Ministry of National Food Security & Research

Agency overview
- Jurisdiction: Government of Pakistan
- Headquarters: Islamabad, Islamabad Capital Territory
- Minister responsible: Rana Tanveer Hussain, Federal Minister For National Food Security & Research;
- Agency executive: Zafar Hassan, Federal Secretary for National Food Security & Research;
- Website: www.mnfsr.gov.pk

= Ministry of National Food Security & Research =

Government ministry of Pakistan

The Ministry of National Food Security & Research or Ministry of Agricultulre (, wazarat-e- baraye qaumi tehqeeq o hfzanِ taghzia, Pakistan (abbreviated as MoA) is a Cabinet-level ministerial department of Government of Pakistan. It is responsible for implementing, enforcing, developing, and executing policies on agriculture, rice, livestock, fishing, and farming. The ministry is governed by the Minister of National Food Security and Research, who must be a member of Parliament of Pakistan. According to the World Food Programme (WFP), "36.9% of [Pakistan's] population faces food security. This is due to limited economic access by the poorest and most vulnerable group of the population – particularly women – to an adequate and diverse diet."

==Attached departments==

===Agricultural Policy Institute===
Agriculture Prices Commission was established in 1981 and re-constituted as Agriculture Policy Institute (API) in 2006 as attached department with ministry.

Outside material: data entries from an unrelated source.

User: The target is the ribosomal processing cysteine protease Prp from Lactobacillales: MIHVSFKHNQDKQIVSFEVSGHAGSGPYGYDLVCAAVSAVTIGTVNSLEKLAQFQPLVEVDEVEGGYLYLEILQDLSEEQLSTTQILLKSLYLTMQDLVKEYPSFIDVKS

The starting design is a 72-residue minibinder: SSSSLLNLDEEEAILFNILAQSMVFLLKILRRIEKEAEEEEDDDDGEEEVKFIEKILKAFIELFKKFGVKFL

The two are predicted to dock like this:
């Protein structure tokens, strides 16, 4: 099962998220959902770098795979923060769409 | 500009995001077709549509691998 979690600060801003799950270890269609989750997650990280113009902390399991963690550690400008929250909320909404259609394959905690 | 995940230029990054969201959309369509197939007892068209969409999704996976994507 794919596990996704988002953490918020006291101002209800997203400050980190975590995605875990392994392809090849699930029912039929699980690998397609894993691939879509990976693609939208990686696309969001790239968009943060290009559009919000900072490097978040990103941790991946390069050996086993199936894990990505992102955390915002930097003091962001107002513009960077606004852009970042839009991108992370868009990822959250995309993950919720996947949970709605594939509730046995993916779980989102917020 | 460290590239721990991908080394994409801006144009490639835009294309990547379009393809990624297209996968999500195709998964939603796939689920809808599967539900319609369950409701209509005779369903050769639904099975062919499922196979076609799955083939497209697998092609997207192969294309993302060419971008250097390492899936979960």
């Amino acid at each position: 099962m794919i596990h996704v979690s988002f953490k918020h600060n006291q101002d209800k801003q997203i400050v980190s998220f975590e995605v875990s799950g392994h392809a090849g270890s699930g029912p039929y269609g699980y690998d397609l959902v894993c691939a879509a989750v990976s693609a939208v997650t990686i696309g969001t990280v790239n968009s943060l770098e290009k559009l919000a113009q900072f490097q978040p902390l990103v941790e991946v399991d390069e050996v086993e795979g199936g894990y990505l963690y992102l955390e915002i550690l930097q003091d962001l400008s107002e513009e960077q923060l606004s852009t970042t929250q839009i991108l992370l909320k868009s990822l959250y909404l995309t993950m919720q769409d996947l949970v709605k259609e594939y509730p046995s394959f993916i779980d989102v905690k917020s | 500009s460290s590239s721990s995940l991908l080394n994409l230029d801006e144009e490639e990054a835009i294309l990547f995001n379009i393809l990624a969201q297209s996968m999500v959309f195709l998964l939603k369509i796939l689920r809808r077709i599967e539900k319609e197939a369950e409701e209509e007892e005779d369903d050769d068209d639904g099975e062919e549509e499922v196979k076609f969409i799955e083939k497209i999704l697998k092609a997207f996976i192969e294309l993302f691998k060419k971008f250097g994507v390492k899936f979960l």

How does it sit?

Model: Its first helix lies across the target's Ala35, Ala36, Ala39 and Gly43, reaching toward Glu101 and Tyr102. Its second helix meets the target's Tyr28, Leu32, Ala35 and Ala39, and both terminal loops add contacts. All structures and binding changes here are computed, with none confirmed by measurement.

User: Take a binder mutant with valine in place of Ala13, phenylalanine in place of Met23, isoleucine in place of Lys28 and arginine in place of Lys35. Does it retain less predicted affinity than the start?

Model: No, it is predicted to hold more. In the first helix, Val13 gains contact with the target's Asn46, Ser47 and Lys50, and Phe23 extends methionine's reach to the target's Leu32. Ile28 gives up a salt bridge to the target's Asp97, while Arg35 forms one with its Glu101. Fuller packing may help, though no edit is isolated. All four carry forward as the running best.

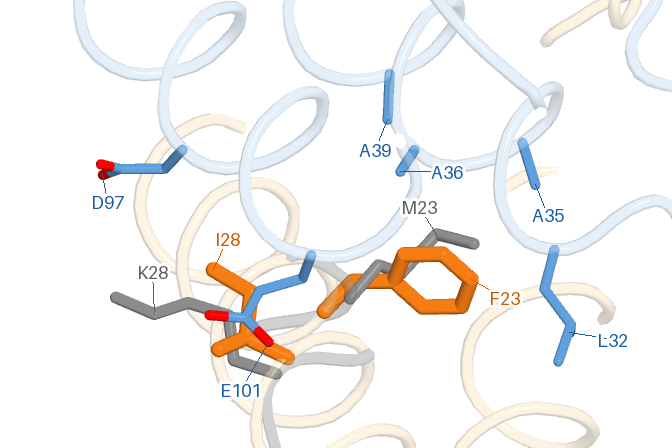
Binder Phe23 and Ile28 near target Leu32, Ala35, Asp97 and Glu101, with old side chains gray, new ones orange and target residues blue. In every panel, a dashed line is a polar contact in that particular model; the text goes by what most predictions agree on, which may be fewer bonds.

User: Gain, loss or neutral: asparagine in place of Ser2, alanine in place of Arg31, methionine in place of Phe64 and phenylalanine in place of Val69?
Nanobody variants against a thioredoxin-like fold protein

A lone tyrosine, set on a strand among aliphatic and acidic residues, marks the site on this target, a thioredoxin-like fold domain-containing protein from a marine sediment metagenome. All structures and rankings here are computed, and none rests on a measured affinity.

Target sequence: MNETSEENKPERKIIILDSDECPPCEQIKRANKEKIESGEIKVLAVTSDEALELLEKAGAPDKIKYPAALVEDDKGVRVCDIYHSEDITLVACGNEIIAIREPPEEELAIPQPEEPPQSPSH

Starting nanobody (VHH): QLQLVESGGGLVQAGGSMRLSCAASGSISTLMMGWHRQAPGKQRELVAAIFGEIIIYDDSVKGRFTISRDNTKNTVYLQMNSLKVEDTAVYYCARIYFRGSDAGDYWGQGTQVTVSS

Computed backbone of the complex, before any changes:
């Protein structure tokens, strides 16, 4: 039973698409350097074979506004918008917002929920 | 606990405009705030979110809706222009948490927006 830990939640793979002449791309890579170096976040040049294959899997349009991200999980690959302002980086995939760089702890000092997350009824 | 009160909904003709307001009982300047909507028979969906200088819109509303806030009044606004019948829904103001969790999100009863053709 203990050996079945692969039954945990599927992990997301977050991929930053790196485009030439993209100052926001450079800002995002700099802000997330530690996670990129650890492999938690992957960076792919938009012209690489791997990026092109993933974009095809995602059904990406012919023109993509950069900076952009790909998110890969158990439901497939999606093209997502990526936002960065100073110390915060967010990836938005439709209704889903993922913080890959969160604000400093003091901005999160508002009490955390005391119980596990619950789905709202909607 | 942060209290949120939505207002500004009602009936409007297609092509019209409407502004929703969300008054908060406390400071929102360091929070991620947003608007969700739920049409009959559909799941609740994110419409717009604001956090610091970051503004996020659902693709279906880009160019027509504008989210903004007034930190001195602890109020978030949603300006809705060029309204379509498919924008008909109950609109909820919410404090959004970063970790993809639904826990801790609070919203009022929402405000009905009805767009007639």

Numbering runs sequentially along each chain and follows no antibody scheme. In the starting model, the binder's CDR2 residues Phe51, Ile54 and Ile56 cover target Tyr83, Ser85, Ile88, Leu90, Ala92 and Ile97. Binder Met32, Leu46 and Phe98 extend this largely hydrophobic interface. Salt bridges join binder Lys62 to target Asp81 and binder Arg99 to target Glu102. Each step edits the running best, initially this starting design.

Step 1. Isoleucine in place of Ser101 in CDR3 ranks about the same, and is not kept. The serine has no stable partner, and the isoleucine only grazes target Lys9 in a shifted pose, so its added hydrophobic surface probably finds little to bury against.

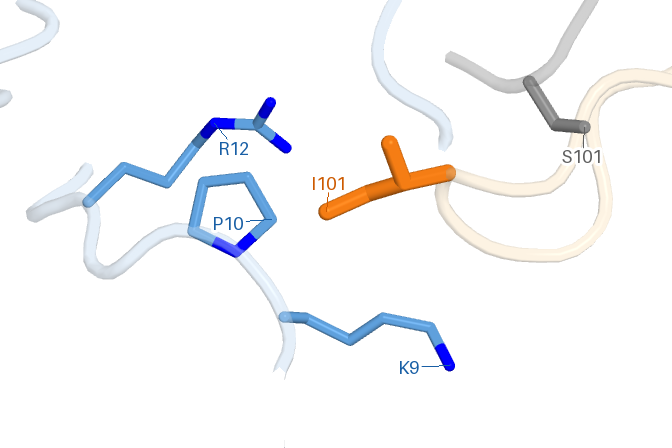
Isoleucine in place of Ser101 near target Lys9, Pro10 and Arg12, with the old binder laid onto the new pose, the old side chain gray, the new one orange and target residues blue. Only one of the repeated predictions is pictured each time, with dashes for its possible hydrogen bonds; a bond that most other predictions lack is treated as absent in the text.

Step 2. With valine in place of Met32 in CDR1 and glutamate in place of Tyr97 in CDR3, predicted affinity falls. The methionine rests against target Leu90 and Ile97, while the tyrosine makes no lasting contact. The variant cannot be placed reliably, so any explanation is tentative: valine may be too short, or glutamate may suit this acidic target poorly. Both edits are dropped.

===Federal Seed Certification & Registration Department===
Provide seed certification and quality control cover for various crops and field inspection of the crops of registered varieties and released varieties.

===Animal Quarantine Department===

Regulate the import, export and quarantine of animals and animal products, in order to prevent the introduction or spread of exotic diseases and maintain quarantine services of high standards, to protect the livestock industry of Pakistan and other countries.

===National Veterinary Laboratory===
National Veterinary Laboratory is a national institution for service and regulatory support to national livestock wealth. These laboratories are capable of catering needs in advanced applied biotechnology, bacteriology, virology, analytical chemistry, biochemistry, immunology, molecular biology, toxicology, pathology, parasitology and exotic diseases.

===Department of Plant Protection===

The department Quarantines and routinely locust Survey and control.

==Autonomous bodies==

===Pakistan Agricultural Research Council===

Pakistan Agricultural Research Council (PARC) is the apex national organization working in close collaboration with other federal provincial institutions in the country to provide science-based solutions to agriculture of Pakistan. The organization promote and coordinate agricultural research, arrange expeditious utilization of research results and establish research establishments to fill in the gaps in existing agricultural research system.

==Corporations==

===Pakistan Agriculture Storage and Services Corporation===

PASSCO is a public Limited Company, its functions include maintaining strategic reserves of wheat and other specified commodities
and procurement of food commodities at Government’s fix price.

==Boards==

===Pakistan Oilseed Development Board===
Pakistan Oil-seed Development Board (PODB) was established in 1995 to enhance indigenous oil-seed production. PODB serves as an important national institution for the development of oilseed sector in the country, besides providing regulatory and policy framework to this sector.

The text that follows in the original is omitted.